Learn what way you like to market and stick to that and do it consistently and often. Even if you hire a pro, you will be doing some marketing yourself. Keeping your website fresh and current is essential in your marketing, so learn how to work WordPress and learn some HTML code. You will be in the guts of your website A LOT.

I need to work on my website! With the opening of the store, I've been so focused on making that work out okay - it is never okay, but it is good enough at the moment, that I've completely neglected my online store. I am so appreciative of my online customers, but really my website sucks! I also suck at marketing. I always feel like I am trying to sell people things (while I am!) but things they don't need or don't want, etc.. I don't want to encourage consumption, I don't want to be the friend that is constantly selling things, telling people why they need to buy from me, etc.. I just want people to find me! Of course, it doesn't work like that and I've tried my best to get comfortable with some marketing and I've put myself out there on too many occasions to count and been upset with the results way too many times, but the only way to succeed at this is to keep trying. So as much as I wish I had blinking lights that said "buy from me, I'm a great person, selling great items", I don't have them and never will!

 

TEN.

Email will be your new best frenemy. Your inbox will explode. You care about everyone, but you can’t help everyone. Read: Not everyone is your customer. Your inbox will be a jumble of people who want to say thank you, people who want free stuff, and people who want your services.

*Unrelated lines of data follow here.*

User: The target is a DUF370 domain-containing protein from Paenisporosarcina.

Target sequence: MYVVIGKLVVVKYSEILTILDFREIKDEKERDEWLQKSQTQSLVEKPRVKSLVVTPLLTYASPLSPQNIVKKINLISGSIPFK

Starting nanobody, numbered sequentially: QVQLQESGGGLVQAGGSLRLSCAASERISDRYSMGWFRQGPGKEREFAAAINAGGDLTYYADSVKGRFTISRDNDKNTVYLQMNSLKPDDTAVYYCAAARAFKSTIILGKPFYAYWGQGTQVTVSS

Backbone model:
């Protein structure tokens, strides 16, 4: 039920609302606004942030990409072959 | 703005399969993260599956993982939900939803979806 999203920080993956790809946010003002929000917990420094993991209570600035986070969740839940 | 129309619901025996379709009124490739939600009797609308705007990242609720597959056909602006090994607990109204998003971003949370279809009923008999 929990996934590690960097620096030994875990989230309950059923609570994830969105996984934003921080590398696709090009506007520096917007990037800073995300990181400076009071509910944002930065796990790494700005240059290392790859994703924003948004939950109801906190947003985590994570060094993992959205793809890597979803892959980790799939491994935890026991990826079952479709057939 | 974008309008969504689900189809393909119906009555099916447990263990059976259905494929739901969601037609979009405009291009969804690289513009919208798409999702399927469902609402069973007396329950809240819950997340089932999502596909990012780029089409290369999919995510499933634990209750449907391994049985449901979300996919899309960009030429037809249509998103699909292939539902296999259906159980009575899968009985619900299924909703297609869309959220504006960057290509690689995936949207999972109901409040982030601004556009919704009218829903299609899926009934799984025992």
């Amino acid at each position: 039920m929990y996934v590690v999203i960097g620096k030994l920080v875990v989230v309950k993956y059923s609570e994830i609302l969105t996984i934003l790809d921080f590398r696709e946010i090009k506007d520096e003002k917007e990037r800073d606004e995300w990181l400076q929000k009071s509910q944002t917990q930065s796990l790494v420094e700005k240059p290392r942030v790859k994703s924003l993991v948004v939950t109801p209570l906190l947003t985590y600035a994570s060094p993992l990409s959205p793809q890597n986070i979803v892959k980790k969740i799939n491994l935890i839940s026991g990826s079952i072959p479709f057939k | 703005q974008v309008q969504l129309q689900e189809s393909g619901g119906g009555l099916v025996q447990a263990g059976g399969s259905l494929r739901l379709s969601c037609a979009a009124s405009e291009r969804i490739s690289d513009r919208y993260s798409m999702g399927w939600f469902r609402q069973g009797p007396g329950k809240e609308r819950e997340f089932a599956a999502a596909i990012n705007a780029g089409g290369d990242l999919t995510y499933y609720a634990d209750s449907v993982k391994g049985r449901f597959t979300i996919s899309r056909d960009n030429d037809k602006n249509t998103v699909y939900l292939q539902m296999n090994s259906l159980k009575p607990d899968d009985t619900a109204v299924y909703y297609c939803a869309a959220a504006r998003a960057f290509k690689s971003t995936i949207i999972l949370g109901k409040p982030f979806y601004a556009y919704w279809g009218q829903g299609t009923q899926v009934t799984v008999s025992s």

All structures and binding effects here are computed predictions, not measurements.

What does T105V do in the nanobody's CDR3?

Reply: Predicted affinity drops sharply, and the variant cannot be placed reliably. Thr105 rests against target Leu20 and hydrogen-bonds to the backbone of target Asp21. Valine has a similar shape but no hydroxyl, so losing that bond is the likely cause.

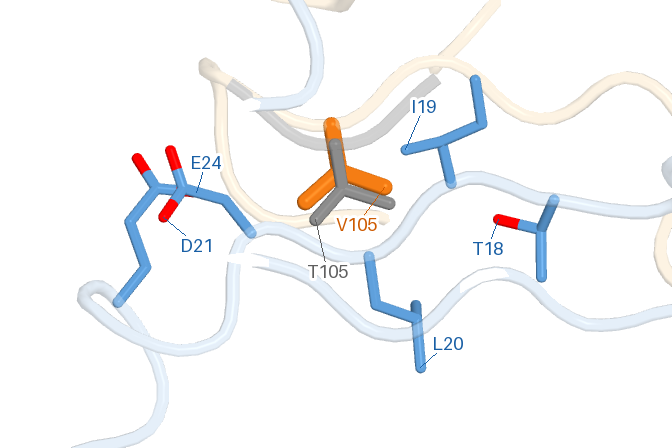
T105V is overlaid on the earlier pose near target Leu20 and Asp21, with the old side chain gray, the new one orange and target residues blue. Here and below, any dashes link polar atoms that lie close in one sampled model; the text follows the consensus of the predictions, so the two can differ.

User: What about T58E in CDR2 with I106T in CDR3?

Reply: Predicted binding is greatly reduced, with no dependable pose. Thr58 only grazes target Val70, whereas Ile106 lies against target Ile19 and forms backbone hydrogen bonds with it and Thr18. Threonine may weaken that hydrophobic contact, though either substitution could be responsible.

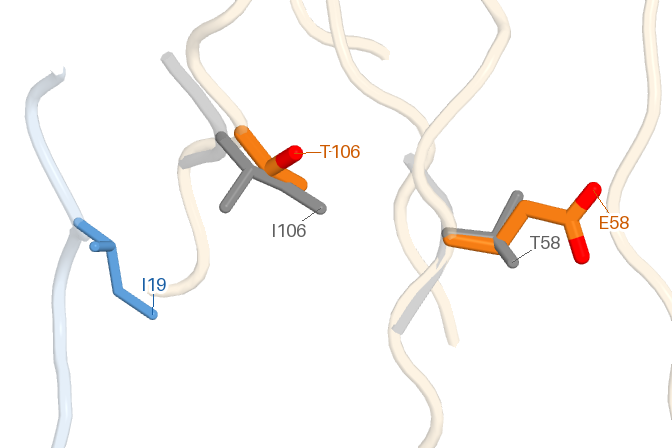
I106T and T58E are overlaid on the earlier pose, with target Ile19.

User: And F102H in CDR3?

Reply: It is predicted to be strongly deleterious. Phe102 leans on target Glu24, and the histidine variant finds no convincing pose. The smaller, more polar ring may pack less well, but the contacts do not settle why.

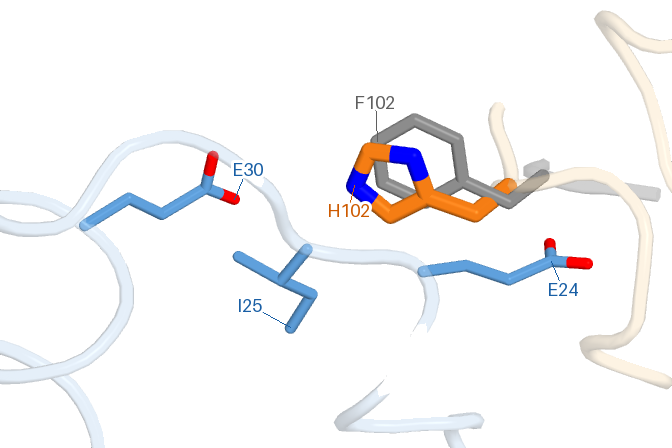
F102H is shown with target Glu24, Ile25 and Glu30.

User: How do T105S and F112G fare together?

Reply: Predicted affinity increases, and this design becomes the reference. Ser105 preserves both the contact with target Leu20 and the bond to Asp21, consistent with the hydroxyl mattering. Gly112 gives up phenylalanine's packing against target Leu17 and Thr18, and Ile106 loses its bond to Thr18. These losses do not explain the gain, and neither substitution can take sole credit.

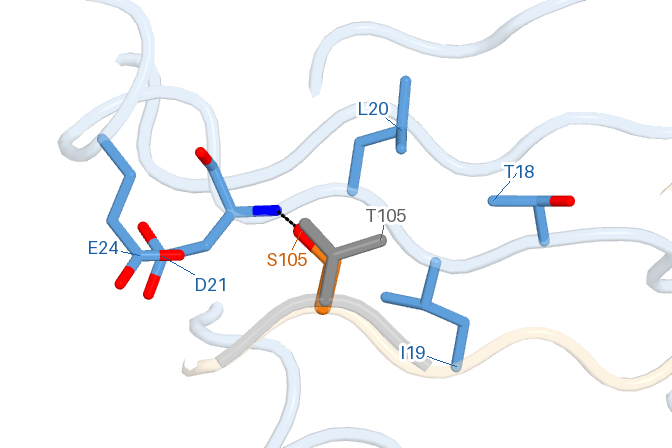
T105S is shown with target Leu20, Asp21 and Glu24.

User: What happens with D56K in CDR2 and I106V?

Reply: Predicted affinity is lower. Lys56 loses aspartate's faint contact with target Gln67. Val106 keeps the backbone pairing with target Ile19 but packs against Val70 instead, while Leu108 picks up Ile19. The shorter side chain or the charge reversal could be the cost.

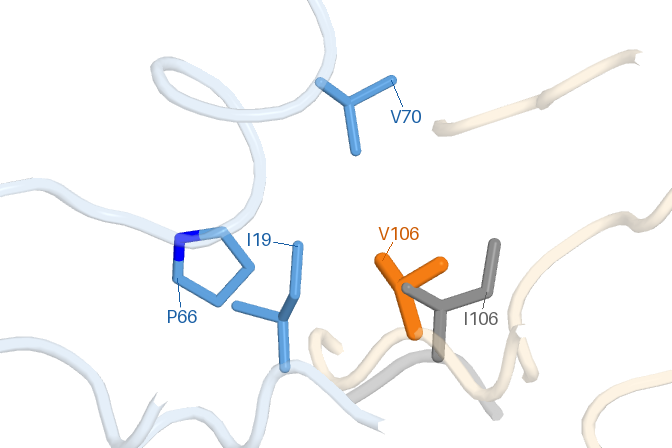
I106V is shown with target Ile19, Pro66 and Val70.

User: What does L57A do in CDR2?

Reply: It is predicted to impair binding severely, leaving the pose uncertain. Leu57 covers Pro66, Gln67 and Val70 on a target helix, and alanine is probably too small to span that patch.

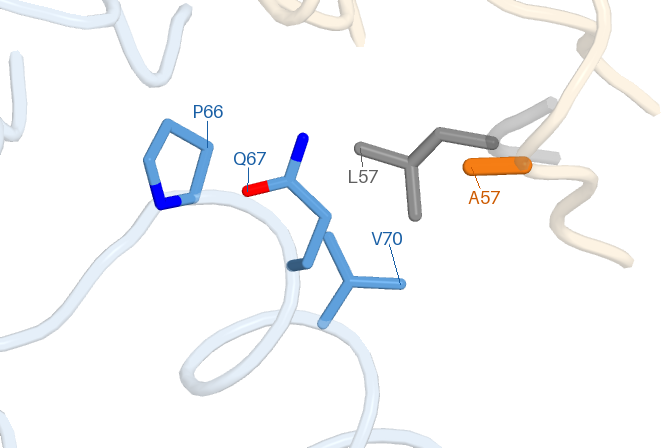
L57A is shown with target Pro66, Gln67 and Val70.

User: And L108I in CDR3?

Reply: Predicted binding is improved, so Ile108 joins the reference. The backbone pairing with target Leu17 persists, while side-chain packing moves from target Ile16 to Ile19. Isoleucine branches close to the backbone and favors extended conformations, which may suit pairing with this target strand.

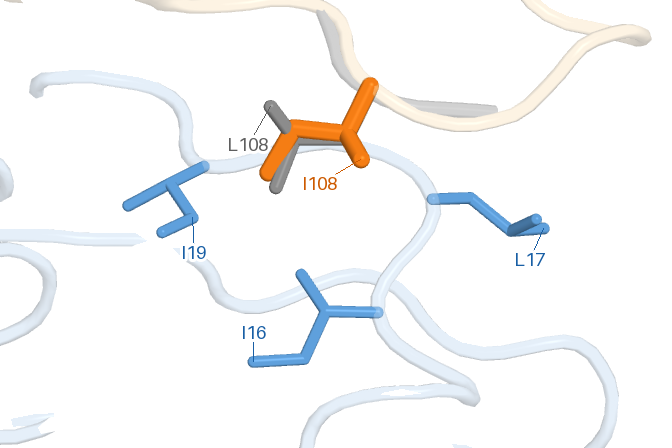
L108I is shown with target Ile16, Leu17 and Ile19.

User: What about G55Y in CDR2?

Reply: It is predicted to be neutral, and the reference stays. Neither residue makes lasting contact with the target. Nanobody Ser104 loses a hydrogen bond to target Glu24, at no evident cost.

Definitely agree! I hate opening my email. There is way too much in there. Most of the time I don't even know where to start and what I've dealt with and what I've forgotten about responding to. Email is ruining my life - there is way too much of it. From now on, I will do my best to call when I need to call and stop emailing people.

 

ELEVEN.

Number eleven is a hodge-podge: Do not work your business 7 days a week. From time to time, forget everything you know about the “right way” to run a business and run it like a neighborhood lemonade stand. Do not price your offerings around your personal ability to pay for it — you are not your ideal customer. Work out perplexing issues in your business and it will resolve problems in other areas of your life. Breathe, play, laugh. Remember how lucky you are to be an entrepreneur. If you want to be smarter in business, read everything these two people write: James Altucher and Penelope Trunk.

Okay, will do! Breath, play, laugh and enjoy this crazy roller coaster I put myself on. Perhaps one day, the highs will be higher, and the lows, won't be quite so low and I'll be able to sit back and enjoy the ride!